▶ [Your assignment]: Starting with the opening line of the material, restate every line word for word, and end on the line containing "The starting binder".

++++ Input data

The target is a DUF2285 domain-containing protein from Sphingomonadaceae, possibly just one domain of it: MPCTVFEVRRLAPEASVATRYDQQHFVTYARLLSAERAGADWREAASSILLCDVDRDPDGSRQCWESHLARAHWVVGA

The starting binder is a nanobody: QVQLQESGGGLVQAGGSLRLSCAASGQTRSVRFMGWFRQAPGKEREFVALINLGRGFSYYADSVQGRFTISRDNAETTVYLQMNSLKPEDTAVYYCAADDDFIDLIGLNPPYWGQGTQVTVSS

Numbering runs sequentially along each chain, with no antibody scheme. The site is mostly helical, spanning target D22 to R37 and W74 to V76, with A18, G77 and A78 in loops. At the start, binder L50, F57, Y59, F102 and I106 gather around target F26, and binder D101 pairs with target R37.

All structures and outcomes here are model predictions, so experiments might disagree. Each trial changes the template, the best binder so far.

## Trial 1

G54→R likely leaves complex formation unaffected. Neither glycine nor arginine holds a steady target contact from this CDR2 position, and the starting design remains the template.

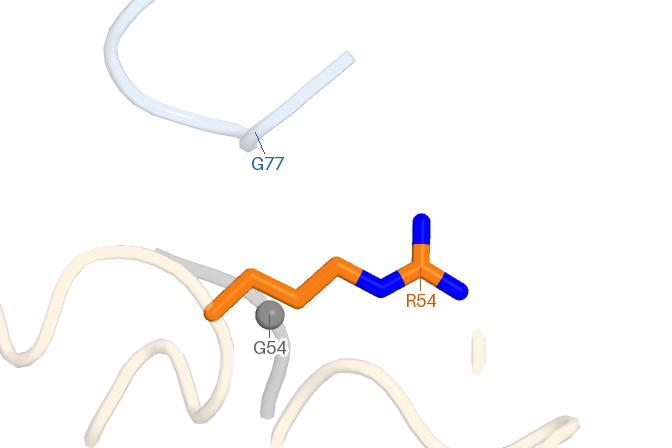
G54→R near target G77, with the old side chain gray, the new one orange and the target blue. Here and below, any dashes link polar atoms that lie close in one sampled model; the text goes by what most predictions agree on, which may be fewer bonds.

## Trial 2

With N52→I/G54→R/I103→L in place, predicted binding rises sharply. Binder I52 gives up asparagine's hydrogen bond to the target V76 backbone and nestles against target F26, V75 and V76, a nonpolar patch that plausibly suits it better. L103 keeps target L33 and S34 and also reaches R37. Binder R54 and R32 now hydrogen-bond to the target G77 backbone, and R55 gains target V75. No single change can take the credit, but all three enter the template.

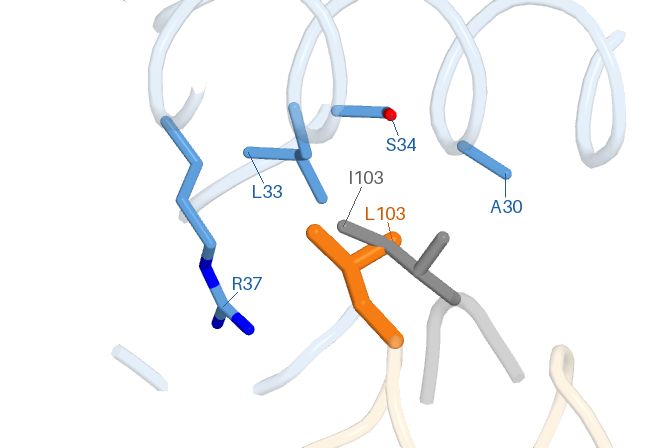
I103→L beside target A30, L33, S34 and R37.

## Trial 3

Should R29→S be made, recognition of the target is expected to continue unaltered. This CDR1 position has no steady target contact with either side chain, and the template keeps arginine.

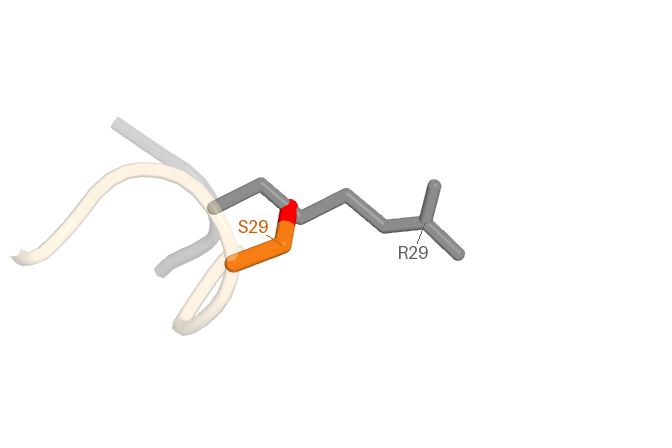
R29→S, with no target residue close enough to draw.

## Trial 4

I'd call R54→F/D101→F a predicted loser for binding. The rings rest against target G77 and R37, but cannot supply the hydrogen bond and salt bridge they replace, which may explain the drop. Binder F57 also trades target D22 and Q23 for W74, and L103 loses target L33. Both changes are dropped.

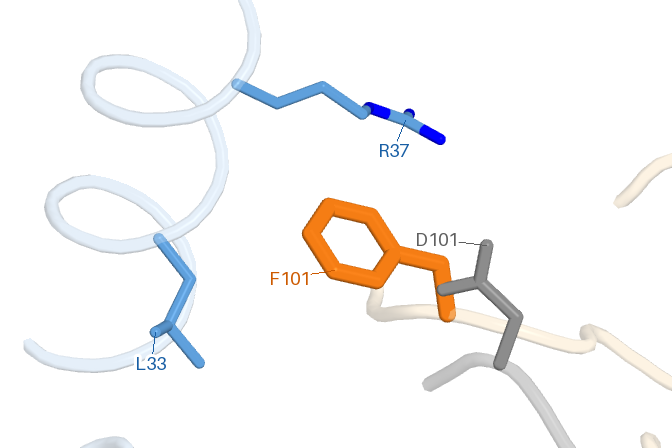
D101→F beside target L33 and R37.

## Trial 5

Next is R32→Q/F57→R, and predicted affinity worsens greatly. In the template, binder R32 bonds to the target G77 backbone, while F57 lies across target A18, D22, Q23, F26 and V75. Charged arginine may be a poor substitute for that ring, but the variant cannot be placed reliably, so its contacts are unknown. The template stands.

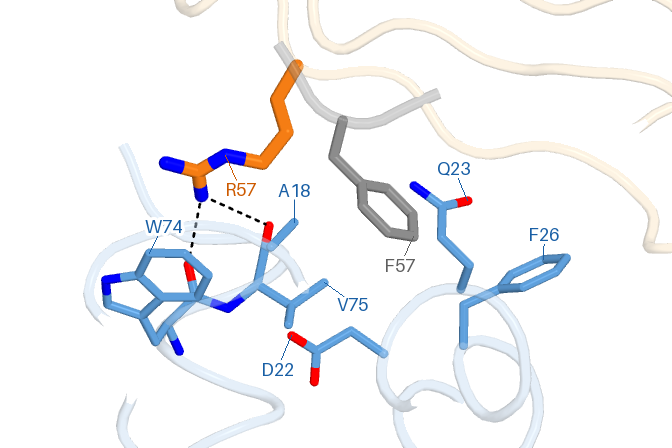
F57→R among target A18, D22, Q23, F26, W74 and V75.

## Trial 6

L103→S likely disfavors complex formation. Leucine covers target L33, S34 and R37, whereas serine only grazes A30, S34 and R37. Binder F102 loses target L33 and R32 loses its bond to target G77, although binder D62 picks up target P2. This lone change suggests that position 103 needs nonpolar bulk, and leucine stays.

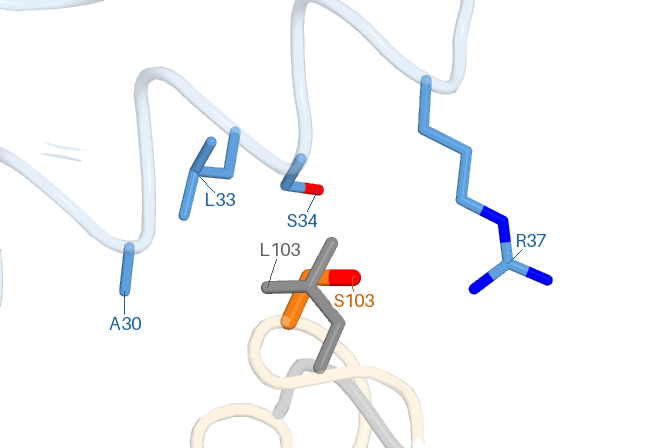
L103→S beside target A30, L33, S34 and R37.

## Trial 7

++++++++

▶ [The answer]:
The target is a DUF2285 domain-containing protein from Sphingomonadaceae, possibly just one domain of it: MPCTVFEVRRLAPEASVATRYDQQHFVTYARLLSAERAGADWREAASSILLCDVDRDPDGSRQCWESHLARAHWVVGA

The starting binder is a nanobody: QVQLQESGGGLVQAGGSLRLSCAASGQTRSVRFMGWFRQAPGKEREFVALINLGRGFSYYADSVQGRFTISRDNAETTVYLQMNSLKPEDTAVYYCAADDDFIDLIGLNPPYWGQGTQVTVSS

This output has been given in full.